By drastically reducing the time and quantity of sample required for detection, the chip lays the groundwork for early-stage point-of-care diagnosis of diseases such as cancer and Alzheimer's.
MicroRNAs (miRNAs) are small, non-coding RNA molecules that regulate gene expression in a wide range of biological processes including development, cell proliferation, differentiation and cell death (apoptosis). Concentration of certain miRNA in body fluids increases with the progression of diseases such as cancer and Alzheimer's, generating hope that these short RNA may hold the key to faster, more accurate diagnosis. Currently available techniques for sensitive miRNA detection, however, require days to reach a diagnosis and involve equipment operated only by trained personnel, making them impractical for use in many situations.
The research team set out to overcome these obstacles by developing a device that enables fast, easy-to-use point-of-care (POC) diagnosis from only a very small sample. In earlier research, the team developed a device in the form of a microchip which uses polydimethylsiloxane (PDMS), a silicone compound known for its air absorption properties, to pull reagents into a capture probe for analysis. This pumping technique simplified design by eliminating the need for external power sources, but the device required a quantity of sample too large for practical applications.
The new device also uses PDMS as an air pump, but drastically improves the method's sensitivity through a signal amplification method called laminar flow-assisted dendritic amplification (LFDA). First, DNA fragments which bond to specific miRNA sequences are fixed to a glass surface along with the miRNA sample to be analyzed, and then sandwiched under a layer of PDMS with channels in it (Figure 1). Emptied of air in a vacuum, the PDMS layer induces a pump effect which pulls amplification reagents, inserted at the channel inlets, into the channels and into contact with the miRNA, creating fluorescence-labeled dendritic structures that grow over time and can be quickly detected.

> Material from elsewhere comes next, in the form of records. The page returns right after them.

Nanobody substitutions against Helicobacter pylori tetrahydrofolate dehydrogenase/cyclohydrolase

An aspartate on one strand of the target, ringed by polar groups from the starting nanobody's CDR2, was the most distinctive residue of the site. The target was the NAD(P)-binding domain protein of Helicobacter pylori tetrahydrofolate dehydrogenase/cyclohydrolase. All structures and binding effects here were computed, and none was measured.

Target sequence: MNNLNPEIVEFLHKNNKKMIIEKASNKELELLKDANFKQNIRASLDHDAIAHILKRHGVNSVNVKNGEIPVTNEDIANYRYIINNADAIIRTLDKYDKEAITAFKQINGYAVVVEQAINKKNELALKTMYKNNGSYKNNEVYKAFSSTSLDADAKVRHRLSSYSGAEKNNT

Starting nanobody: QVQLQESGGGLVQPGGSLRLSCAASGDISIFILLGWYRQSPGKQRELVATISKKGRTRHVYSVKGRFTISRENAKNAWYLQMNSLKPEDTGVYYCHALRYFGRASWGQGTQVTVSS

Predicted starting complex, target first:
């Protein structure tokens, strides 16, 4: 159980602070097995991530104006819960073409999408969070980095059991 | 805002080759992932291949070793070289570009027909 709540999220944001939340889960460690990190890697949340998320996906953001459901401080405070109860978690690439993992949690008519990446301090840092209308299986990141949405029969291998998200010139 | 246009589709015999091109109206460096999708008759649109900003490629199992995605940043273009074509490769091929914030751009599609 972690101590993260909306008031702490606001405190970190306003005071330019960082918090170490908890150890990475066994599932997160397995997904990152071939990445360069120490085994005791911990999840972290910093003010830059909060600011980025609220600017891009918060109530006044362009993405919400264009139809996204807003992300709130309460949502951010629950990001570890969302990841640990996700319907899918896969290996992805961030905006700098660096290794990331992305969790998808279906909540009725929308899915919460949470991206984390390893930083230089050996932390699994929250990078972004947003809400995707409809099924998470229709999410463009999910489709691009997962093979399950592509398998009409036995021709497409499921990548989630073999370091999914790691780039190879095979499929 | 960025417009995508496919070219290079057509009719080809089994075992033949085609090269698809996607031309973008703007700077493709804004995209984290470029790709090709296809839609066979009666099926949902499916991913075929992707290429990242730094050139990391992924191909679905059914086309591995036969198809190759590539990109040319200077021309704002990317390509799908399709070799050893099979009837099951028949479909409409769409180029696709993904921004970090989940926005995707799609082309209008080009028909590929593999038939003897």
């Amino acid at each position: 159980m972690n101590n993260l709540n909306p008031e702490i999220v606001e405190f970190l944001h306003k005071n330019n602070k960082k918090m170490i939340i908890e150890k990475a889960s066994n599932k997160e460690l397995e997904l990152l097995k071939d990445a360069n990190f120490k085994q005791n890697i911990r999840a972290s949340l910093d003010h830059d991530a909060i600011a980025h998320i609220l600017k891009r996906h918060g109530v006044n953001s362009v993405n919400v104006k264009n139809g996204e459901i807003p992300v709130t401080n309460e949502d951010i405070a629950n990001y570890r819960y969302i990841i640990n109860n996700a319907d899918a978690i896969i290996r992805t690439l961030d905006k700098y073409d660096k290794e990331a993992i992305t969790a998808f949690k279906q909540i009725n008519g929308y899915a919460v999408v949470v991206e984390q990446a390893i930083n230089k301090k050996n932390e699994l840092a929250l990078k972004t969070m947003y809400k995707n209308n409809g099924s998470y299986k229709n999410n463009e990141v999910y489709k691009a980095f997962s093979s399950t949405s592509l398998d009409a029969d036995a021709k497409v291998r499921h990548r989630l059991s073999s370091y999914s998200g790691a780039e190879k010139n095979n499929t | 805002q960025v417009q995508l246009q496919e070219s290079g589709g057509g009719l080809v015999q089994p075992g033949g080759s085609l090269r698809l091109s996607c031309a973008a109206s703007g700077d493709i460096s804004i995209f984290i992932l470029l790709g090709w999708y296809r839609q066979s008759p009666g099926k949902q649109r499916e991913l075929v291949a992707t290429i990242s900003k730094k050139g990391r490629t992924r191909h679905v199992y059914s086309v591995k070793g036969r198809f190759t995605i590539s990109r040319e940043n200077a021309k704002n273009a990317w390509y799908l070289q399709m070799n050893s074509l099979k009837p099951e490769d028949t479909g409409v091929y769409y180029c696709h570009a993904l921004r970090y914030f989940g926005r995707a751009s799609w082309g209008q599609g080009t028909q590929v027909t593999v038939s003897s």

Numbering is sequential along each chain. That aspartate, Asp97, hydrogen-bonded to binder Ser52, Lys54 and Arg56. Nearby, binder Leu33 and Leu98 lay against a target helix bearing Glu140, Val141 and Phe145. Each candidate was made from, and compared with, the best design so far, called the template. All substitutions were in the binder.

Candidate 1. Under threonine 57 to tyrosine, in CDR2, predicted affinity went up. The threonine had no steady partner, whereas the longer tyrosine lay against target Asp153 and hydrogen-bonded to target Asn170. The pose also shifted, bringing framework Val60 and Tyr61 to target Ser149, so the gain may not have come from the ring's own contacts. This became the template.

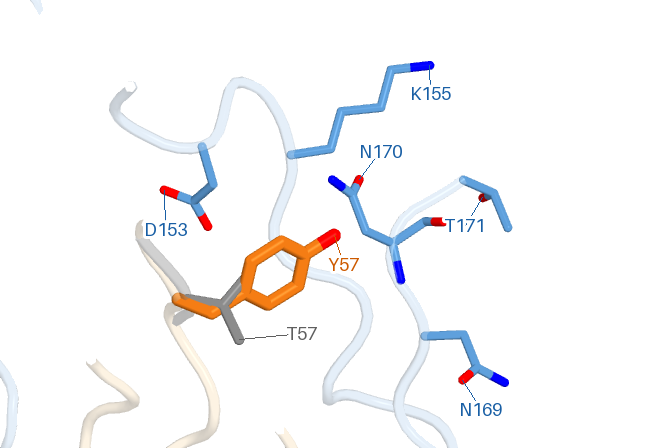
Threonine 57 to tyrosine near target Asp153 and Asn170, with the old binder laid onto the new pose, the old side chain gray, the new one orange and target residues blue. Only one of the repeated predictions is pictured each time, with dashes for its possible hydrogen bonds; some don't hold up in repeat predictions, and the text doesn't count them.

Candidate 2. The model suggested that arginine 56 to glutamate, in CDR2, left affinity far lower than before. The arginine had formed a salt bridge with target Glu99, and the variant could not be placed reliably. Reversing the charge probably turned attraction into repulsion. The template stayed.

The sensitivity of this technique drastically reduces the sample quantity required for diagnosis to only 0.25 attomoles (10-18 mole), a thousand-fold improvement over the team's earlier model. Together with its detection time of only 20 minutes, these properties make the self-powered device ideal for use in resource-poor environments, promising portable point-of-care diagnosis for millions in developing countries and around the world.